> _PROBLEM TO SOLVE_:
Gather all lines with "DIQMTQSPSSLSASLGGRVTITCKASQDIYRYLAWYQHKPGKGPRLLIHYTSTLQPGIPSRFSGSGSGRDYSFSISNLEPEDVATYYCLQNHFQTSFGAGTKLELK" from the records.

Dataset entries:
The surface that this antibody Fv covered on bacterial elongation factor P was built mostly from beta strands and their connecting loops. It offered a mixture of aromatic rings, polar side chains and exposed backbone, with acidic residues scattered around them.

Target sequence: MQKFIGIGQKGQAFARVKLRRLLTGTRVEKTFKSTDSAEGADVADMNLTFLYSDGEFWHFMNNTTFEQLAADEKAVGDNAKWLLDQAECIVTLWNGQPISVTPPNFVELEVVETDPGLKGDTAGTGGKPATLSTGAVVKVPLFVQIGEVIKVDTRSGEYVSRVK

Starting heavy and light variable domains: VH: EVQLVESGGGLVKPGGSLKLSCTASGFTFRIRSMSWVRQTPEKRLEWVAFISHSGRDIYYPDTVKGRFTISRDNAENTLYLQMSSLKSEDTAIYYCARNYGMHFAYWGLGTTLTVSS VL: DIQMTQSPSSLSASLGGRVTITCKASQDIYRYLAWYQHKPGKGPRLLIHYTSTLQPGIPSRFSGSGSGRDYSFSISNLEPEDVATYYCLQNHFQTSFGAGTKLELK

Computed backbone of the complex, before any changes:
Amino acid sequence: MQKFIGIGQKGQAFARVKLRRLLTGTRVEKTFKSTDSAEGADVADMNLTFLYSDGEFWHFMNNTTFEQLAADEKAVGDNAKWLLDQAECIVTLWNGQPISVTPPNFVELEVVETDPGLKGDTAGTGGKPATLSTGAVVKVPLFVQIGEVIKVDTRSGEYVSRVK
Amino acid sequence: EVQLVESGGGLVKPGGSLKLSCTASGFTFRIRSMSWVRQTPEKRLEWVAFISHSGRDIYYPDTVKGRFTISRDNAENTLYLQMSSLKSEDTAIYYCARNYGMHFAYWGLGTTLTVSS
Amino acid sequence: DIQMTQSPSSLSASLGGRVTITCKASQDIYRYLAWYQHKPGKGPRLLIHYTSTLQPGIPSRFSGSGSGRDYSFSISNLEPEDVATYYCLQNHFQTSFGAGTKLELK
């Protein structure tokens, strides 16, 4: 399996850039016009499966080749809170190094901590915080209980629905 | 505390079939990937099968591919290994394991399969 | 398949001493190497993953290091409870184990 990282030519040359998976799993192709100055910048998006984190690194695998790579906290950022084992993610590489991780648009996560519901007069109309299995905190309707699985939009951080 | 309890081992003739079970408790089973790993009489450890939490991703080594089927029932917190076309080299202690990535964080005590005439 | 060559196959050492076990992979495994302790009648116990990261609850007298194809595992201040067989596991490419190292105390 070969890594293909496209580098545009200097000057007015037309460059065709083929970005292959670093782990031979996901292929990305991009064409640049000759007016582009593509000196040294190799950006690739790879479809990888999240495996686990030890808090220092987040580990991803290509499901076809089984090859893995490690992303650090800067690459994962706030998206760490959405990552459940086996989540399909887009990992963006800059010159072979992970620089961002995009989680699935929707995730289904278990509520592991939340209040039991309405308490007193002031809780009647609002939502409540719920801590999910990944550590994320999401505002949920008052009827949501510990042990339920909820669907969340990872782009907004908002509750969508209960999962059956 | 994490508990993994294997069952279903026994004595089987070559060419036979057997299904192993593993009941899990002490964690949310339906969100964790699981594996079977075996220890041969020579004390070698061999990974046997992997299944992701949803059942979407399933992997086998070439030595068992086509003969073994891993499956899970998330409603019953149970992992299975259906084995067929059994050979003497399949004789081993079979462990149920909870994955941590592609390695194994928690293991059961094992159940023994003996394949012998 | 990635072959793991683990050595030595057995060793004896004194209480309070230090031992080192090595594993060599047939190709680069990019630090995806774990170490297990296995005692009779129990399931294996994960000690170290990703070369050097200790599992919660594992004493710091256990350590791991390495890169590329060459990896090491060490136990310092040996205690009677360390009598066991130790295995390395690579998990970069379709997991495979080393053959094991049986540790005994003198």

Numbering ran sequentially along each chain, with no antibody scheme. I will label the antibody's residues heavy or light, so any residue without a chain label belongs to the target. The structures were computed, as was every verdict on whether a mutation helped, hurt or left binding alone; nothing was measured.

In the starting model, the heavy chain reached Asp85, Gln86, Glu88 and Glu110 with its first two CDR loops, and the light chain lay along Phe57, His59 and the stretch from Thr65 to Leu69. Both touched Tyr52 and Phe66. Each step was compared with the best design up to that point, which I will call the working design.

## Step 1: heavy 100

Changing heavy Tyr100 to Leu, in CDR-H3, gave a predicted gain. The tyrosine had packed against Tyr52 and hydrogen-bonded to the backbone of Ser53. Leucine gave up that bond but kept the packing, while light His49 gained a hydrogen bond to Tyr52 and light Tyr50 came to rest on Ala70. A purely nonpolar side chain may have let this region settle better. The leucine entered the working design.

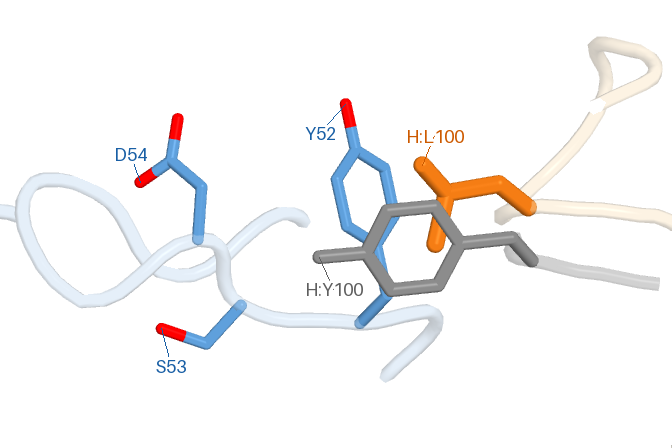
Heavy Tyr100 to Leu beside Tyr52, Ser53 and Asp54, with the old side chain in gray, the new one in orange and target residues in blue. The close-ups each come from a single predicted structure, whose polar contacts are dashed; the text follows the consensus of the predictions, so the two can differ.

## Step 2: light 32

> _SOLUTION TO THIS TASK_:
Starting heavy and light variable domains: VH: EVQLVESGGGLVKPGGSLKLSCTASGFTFRIRSMSWVRQTPEKRLEWVAFISHSGRDIYYPDTVKGRFTISRDNAENTLYLQMSSLKSEDTAIYYCARNYGMHFAYWGLGTTLTVSS VL: DIQMTQSPSSLSASLGGRVTITCKASQDIYRYLAWYQHKPGKGPRLLIHYTSTLQPGIPSRFSGSGSGRDYSFSISNLEPEDVATYYCLQNHFQTSFGAGTKLELK
Amino acid sequence: DIQMTQSPSSLSASLGGRVTITCKASQDIYRYLAWYQHKPGKGPRLLIHYTSTLQPGIPSRFSGSGSGRDYSFSISNLEPEDVATYYCLQNHFQTSFGAGTKLELK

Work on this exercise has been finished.